Rivers start to drop, but flood crisis isn't over yet
- Author: Leroy Wright May 06, 2017,
May 06, 2017, 17:26
A large area of eastern Missouri and southern IL remained under flood warnings on Thursday morning. More than 100 National Guard members were dispatched after at least nine breaches were reported along a levee near the town of Pocahontas, where some residents were evacuated.
At least five people have been killed in flooding in Missouri, the last two of them swept from their cars on Monday and Tuesday.
The Meramec and other rivers in Missouri and IL rose sharply after significant rain in the past few days.
Heavy rainfall over the weekend has inundated several communities along the river, which is forecast to crest at record levels at Eureka and near-records at Pacific, Valley Park and Fenton on Wednesday.
The flooding along the Mississippi River and Ohio River is the worst since late 2015, he said.
For the I-55 closure, the department recommends I-57 at Sikeston across the Mississippi River into IL as a detour.
The flooding was caused by a storm that parked over the region last weekend and dumped nearly 12 inches (30 cm) of rain, the National Weather Service said.
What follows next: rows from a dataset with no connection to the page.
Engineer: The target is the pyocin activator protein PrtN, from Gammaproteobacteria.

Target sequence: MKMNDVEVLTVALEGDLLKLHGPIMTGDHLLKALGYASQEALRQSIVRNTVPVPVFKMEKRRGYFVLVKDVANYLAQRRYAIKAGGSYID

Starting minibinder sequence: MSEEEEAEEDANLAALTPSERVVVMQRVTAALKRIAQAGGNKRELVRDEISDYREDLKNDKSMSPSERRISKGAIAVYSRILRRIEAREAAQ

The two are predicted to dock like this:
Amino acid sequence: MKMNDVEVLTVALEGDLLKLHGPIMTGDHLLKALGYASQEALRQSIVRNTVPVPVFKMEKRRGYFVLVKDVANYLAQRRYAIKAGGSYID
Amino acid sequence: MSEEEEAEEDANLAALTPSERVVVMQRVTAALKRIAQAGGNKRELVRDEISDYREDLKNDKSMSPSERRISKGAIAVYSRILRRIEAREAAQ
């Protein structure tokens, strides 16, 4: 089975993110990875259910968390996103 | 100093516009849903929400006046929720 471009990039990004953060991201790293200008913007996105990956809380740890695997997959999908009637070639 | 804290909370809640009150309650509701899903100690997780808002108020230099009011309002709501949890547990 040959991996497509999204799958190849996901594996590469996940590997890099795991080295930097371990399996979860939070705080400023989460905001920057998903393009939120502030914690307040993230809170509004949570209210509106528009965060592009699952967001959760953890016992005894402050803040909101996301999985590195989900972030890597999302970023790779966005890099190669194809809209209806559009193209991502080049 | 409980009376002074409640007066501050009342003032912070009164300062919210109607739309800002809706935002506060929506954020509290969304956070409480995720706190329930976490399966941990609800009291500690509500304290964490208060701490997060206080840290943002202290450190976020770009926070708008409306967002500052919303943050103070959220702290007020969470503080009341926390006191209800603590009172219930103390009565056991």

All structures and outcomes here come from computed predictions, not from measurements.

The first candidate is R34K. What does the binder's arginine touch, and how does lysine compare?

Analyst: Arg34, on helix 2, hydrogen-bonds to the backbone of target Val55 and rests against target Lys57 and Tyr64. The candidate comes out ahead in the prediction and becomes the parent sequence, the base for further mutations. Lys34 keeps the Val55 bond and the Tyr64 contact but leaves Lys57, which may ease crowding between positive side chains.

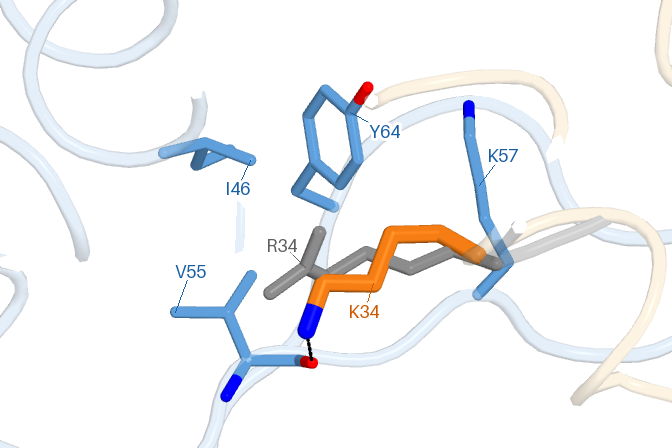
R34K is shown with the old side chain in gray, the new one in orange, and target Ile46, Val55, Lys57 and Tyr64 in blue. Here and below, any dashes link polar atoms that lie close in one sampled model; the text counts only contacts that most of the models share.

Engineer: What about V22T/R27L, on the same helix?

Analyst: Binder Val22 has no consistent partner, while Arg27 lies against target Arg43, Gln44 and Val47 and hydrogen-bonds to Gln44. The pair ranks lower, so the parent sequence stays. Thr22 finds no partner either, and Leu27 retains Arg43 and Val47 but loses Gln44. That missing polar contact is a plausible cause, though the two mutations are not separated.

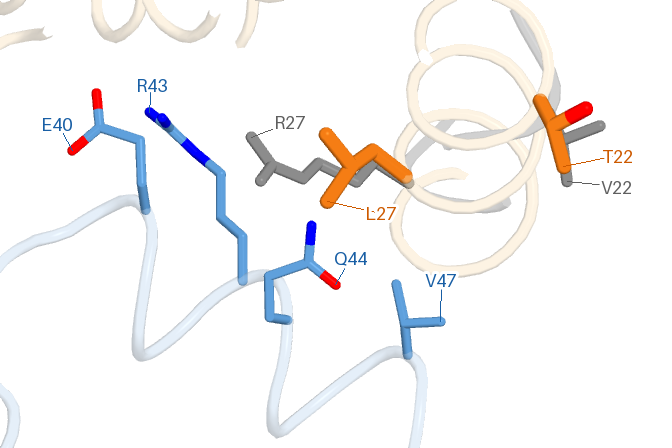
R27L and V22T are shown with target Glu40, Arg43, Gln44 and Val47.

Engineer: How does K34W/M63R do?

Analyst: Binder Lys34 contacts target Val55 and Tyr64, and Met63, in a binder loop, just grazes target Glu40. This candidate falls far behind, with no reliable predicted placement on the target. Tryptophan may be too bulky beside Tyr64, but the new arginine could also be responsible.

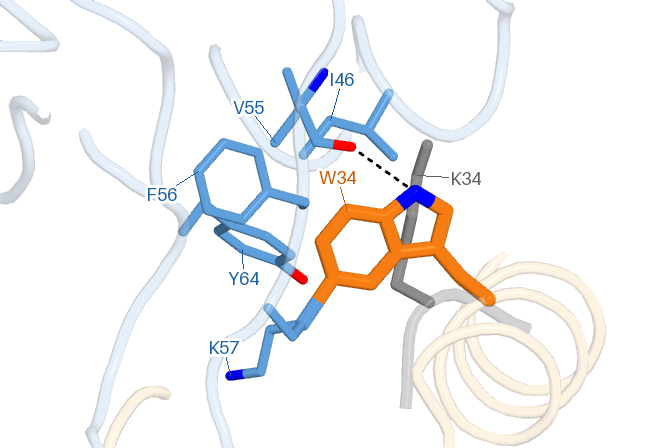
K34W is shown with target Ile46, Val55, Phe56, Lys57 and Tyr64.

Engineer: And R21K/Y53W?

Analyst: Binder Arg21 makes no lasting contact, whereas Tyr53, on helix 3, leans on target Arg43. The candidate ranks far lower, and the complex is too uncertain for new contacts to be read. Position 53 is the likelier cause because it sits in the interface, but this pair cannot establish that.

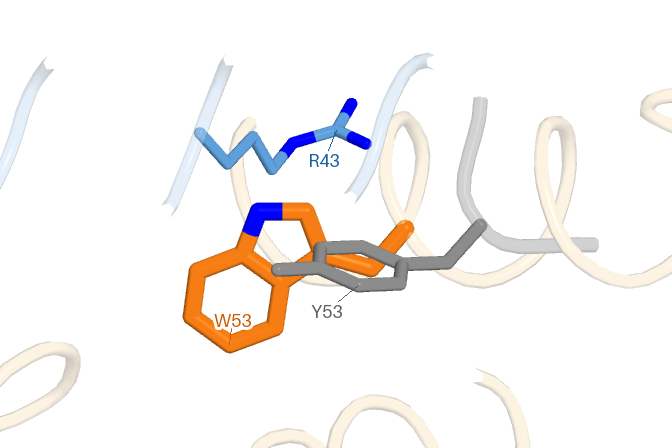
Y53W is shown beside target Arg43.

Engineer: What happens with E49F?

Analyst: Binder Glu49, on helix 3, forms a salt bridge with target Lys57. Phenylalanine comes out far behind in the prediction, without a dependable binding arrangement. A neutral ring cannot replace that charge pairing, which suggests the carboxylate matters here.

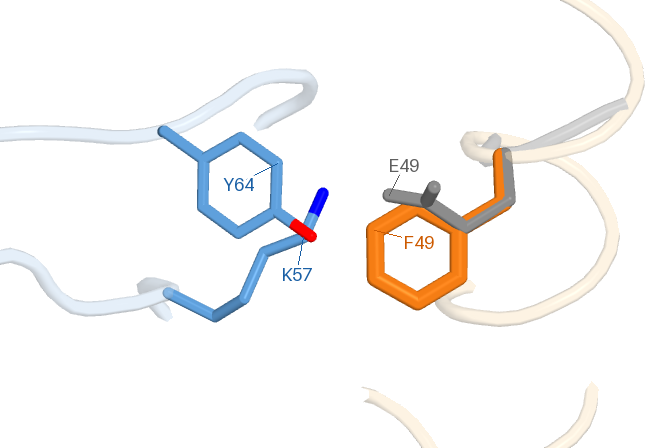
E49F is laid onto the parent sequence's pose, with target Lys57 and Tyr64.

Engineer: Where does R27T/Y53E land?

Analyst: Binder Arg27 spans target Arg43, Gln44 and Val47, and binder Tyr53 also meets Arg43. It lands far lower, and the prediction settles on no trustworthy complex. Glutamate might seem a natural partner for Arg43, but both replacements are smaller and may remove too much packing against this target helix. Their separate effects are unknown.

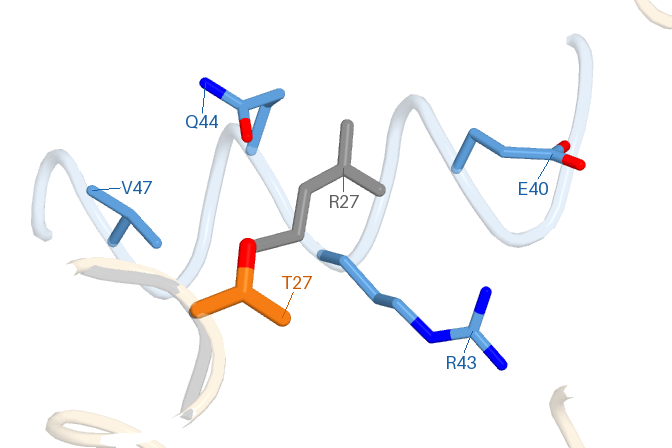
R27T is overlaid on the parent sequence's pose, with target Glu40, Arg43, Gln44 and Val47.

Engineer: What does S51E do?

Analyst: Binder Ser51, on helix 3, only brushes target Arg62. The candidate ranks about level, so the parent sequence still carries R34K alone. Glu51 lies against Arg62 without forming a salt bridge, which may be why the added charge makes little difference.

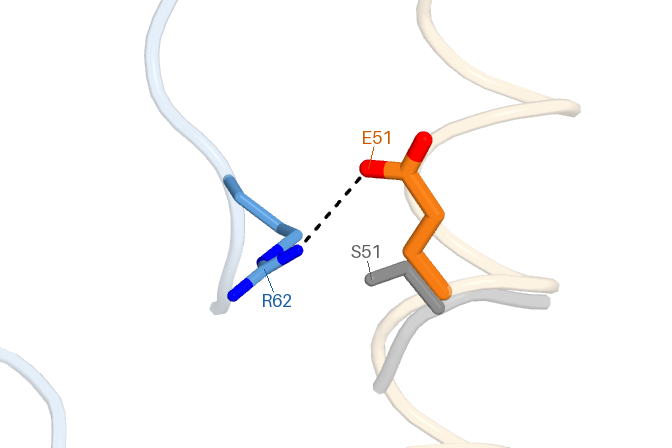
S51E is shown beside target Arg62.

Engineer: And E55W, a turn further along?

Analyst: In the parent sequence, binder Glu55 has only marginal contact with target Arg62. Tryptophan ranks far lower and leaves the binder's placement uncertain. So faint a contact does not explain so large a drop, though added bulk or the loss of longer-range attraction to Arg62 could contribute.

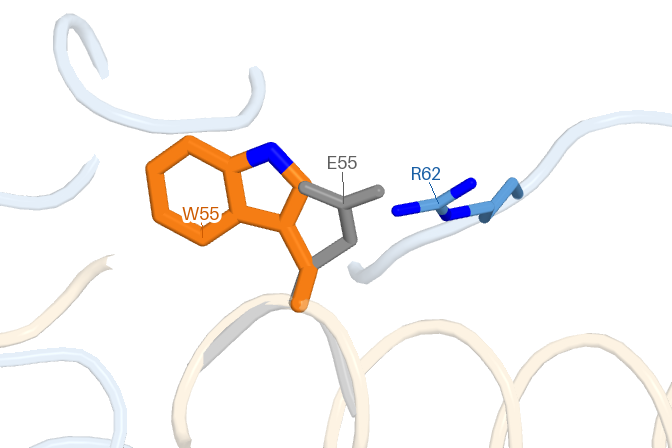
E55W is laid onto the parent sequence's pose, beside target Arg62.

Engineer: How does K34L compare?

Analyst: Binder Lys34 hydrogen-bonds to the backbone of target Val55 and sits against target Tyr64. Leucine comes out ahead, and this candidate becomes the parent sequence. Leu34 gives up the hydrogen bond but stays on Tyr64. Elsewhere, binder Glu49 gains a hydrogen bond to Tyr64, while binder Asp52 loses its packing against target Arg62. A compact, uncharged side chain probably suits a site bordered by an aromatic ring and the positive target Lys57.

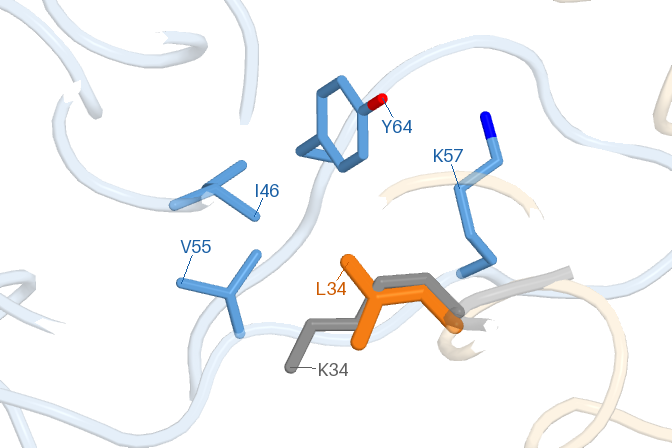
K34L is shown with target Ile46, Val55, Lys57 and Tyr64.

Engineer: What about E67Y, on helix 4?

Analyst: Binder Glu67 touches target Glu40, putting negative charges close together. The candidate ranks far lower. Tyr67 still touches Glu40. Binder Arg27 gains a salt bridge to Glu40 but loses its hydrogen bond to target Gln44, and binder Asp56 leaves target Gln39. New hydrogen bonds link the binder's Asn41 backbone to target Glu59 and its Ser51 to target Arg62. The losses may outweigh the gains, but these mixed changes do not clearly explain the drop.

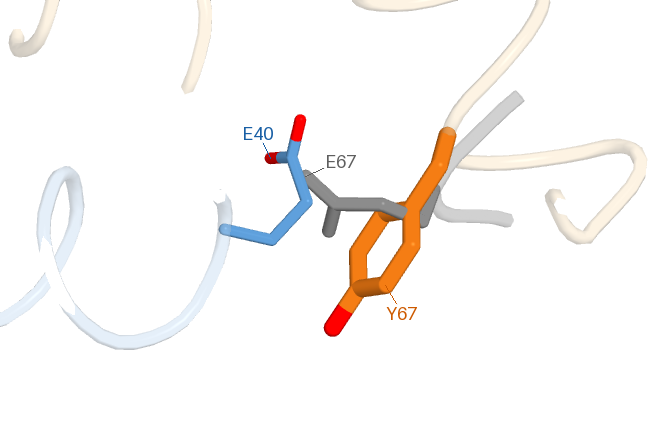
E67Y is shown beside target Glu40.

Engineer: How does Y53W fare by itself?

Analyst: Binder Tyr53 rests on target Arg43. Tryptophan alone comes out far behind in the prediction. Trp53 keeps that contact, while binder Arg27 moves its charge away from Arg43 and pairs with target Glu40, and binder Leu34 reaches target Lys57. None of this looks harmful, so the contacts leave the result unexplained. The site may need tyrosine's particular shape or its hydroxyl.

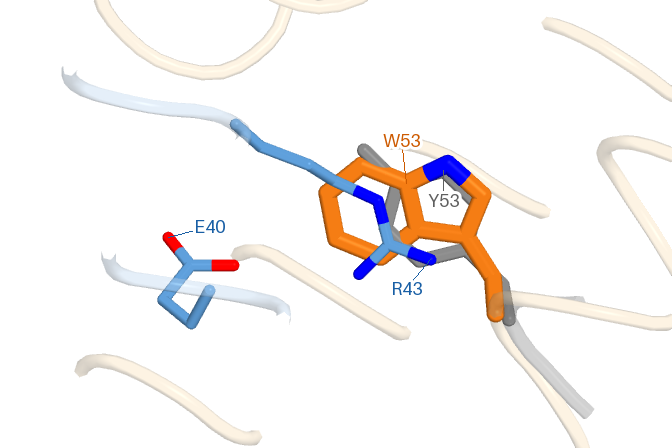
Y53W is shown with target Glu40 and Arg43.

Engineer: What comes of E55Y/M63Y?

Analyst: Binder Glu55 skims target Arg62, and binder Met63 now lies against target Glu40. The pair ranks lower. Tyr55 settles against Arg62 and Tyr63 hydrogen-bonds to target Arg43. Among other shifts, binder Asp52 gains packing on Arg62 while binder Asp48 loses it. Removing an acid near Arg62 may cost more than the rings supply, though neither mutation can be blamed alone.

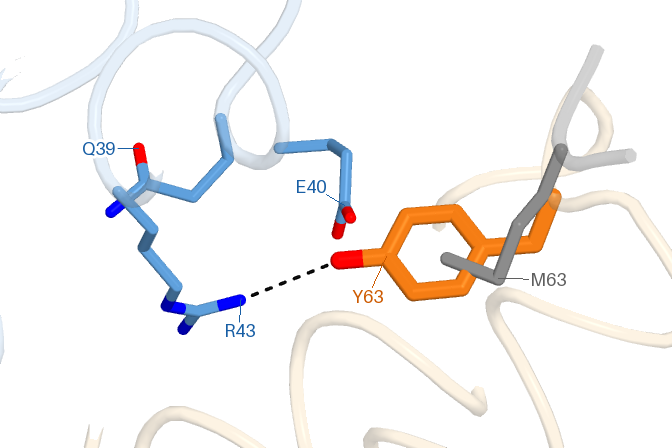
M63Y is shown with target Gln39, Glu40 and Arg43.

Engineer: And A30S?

Residents of the levee-protected part of Valley Park, Missouri, are to return home Friday.
It's unclear when vessel traffic will be allowed to resume along the Mississippi. Heavy rains have swollen many rivers to record levels in parts of Missouri, Illinois, Oklahom. Both rivers were at major flood stage and water was seeping over levees at West Alton, but emergency manager Gary Machens was confident the levees would hold.
Brian Emfinger, a reporter for CNN affiliate KATV, took aerial images and video of flooding near Pocahontas, Arkansas, in the northeastern part of the state, where floodwaters overtopped a levee.
She described it as an "escalating disaster", with the agency anticipating all rivers around St. Louis to crest before the end of the week.
The extended rain-free weather will help some communities with damage assessment and cleanup operations, while communities over the lower MS will have fair weather to prepare for the flooding to come.
In the event you neither live in the Midwest nor watch the news, know this: a series of storms have slammed regions spanning from the southern states up through the central Midwest and to the upper Great Lakes region. "It's a very large lake and it's holding lots of water and we're now not releasing anything from Harry S. Truman", he says.
About 20 miles to its south in Des Arc, the river is expected to crest at 36.5 feet by Wednesday, which is about 3 feet shy of the record 39.4 feet set in May 2011.
Travel was restricted on and near parts of the Mississippi River, including a 14.5-mile stretch of the river at St. Louis that was closed to barges and other vessels because of high, swift current.
St. Louis County officials say 200 homes along the Meramec have been damaged and another 1,500 are potentially in harm's way.
By Thursday afternoon, Missouri officials announced westbound lanes in that section of Interstate 44 were reopened.